IBM Zurich also has developed a phase-change memory (PCM) technology that could collapse the same four levels (SRAM, DRAM, flash, and hard disks) as FeRAM. Even though it has been prototyped, the company is playing down its imminent commercialization. “PCM does hold the promise of become a type of universal memory, if its speed and density can be boosted by further research, but IBM is not depending on it,” said Jeff Barber, vice president of high-end storage at IBM America.
Barber’s words reflect the broken promises of earlier purported universal memory “breakthroughs,” such as the failure of resistive RAM. Also, North Carolina State University’s double floating-gate field-effect-transistor (FET), heralded in 2011 as a potential universal memory breakthrough, has so far failed commercialization efforts, according to its inventors.

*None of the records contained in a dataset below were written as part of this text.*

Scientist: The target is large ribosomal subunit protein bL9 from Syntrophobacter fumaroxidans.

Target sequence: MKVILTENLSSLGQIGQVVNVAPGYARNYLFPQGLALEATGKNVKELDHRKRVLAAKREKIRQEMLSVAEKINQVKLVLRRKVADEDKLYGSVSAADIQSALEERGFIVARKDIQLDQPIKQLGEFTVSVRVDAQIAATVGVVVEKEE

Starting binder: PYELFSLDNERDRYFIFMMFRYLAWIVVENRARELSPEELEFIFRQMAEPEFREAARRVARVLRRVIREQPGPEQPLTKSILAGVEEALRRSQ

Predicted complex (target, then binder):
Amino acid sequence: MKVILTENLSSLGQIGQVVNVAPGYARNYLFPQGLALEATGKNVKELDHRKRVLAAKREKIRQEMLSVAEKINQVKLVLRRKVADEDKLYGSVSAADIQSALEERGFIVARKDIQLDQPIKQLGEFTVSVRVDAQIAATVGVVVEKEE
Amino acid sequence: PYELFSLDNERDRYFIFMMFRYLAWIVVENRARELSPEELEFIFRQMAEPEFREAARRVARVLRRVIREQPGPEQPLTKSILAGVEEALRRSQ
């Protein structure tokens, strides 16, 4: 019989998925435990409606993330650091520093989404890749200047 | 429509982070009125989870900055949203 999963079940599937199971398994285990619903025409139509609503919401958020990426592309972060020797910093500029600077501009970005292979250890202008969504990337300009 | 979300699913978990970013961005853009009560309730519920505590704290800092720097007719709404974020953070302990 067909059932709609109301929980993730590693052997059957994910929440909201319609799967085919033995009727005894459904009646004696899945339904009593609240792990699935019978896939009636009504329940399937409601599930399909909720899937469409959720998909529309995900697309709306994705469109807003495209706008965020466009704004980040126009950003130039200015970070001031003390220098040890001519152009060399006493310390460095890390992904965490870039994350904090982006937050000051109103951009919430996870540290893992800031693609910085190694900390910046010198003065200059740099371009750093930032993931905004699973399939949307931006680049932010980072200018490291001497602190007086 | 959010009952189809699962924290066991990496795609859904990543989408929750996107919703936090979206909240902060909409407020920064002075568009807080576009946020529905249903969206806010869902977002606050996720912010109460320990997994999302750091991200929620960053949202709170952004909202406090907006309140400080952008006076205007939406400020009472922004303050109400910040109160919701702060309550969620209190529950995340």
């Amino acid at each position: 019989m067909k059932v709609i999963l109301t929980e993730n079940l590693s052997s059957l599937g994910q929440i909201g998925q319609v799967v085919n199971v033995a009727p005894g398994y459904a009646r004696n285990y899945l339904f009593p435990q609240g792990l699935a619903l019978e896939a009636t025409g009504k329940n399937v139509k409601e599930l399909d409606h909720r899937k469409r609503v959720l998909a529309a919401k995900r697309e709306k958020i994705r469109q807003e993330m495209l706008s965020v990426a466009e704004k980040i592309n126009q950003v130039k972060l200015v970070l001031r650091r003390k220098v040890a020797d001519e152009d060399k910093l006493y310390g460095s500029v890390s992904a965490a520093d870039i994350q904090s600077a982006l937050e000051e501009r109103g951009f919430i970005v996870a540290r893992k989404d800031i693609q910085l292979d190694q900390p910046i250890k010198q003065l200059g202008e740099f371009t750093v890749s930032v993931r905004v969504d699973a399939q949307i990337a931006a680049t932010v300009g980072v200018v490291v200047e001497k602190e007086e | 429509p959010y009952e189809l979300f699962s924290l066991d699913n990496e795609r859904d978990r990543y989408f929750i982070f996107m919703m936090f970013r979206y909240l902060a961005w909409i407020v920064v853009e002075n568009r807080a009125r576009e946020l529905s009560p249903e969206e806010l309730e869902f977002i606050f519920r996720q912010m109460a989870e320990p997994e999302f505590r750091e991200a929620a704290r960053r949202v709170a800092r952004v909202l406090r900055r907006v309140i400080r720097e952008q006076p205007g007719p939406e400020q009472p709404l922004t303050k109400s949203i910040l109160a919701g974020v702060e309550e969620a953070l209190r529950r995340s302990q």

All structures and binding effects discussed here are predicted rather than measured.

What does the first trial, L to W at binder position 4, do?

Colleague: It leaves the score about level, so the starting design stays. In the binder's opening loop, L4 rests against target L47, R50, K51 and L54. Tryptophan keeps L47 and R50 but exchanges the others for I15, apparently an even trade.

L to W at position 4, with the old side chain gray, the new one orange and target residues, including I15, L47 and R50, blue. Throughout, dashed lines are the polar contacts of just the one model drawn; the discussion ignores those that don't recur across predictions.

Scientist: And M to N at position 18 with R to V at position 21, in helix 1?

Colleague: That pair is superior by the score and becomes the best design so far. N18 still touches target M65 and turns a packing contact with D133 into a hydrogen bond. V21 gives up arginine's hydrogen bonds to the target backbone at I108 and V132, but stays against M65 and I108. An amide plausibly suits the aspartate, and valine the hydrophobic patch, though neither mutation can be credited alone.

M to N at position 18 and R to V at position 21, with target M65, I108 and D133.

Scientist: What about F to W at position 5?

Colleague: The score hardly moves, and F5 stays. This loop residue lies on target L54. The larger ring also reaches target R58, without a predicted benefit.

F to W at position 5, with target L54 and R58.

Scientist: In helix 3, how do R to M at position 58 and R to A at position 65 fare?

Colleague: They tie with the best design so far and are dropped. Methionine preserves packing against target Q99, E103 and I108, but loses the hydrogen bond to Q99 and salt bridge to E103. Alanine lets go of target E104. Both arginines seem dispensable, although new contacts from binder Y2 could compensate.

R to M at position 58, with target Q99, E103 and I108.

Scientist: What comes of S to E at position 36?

Other options are on the horizon, but no one knows whether they can be commercialized. Cornell University, for instance, claims to have to created a magnetoelectric memory technology that uses 10 times less energy than IBM/Samsung’s STT-MRAM. Based on a “multiferroic” material that joins the magnetic properties of MRAM with the ferroelectric properties of FRAM, the technology saves energy by switching from 1 to 0, or visa versa, via a voltage potential field alone—with no current flowing.
Likewise magnetoelectric multiferroics, magnetoelectric multipoles, and ferroelastics have each been shown in the lab to exhibit various properties of ferromagnetics and ferroelectrics, but have yet to prove their ability to be manufactured in production quantities.
Will the venerable memory hierarchy continue to reign supreme despite the worldwide efforts to achieve the “dream” of a universal memory? Only time will tell.
IBM, for instance, is pouring millions of dollars into commercializing various memory technologies, but is also making yearly advances in faster, denser memory storage technologies. Also, users of tape memories are actually growing in number, because of the technology’s ability to achieve what is called a zero-loss recovery point objective (RPO) by doing complete memory image backups as often as 10 times a day in as little as three seconds to installations as much as 1,000 miles away.
Besides RPO, however, much data is accessed so infrequently that it is suitable for online tape archives. The use of tape virtualization software and the allure of RPO are keeping the bottom tier of the memory hierarchy secure for the foreseeable future.
IBM’s Barber says that, aside from paper printouts, tape is the only memory technology immune to the electromagnetic pulse of a nuclear explosion, so “the storage hierarchy is here to stay.”
R. Colin Johnson is a Kyoto Prize Fellow who has worked as a technology journalist for two decades.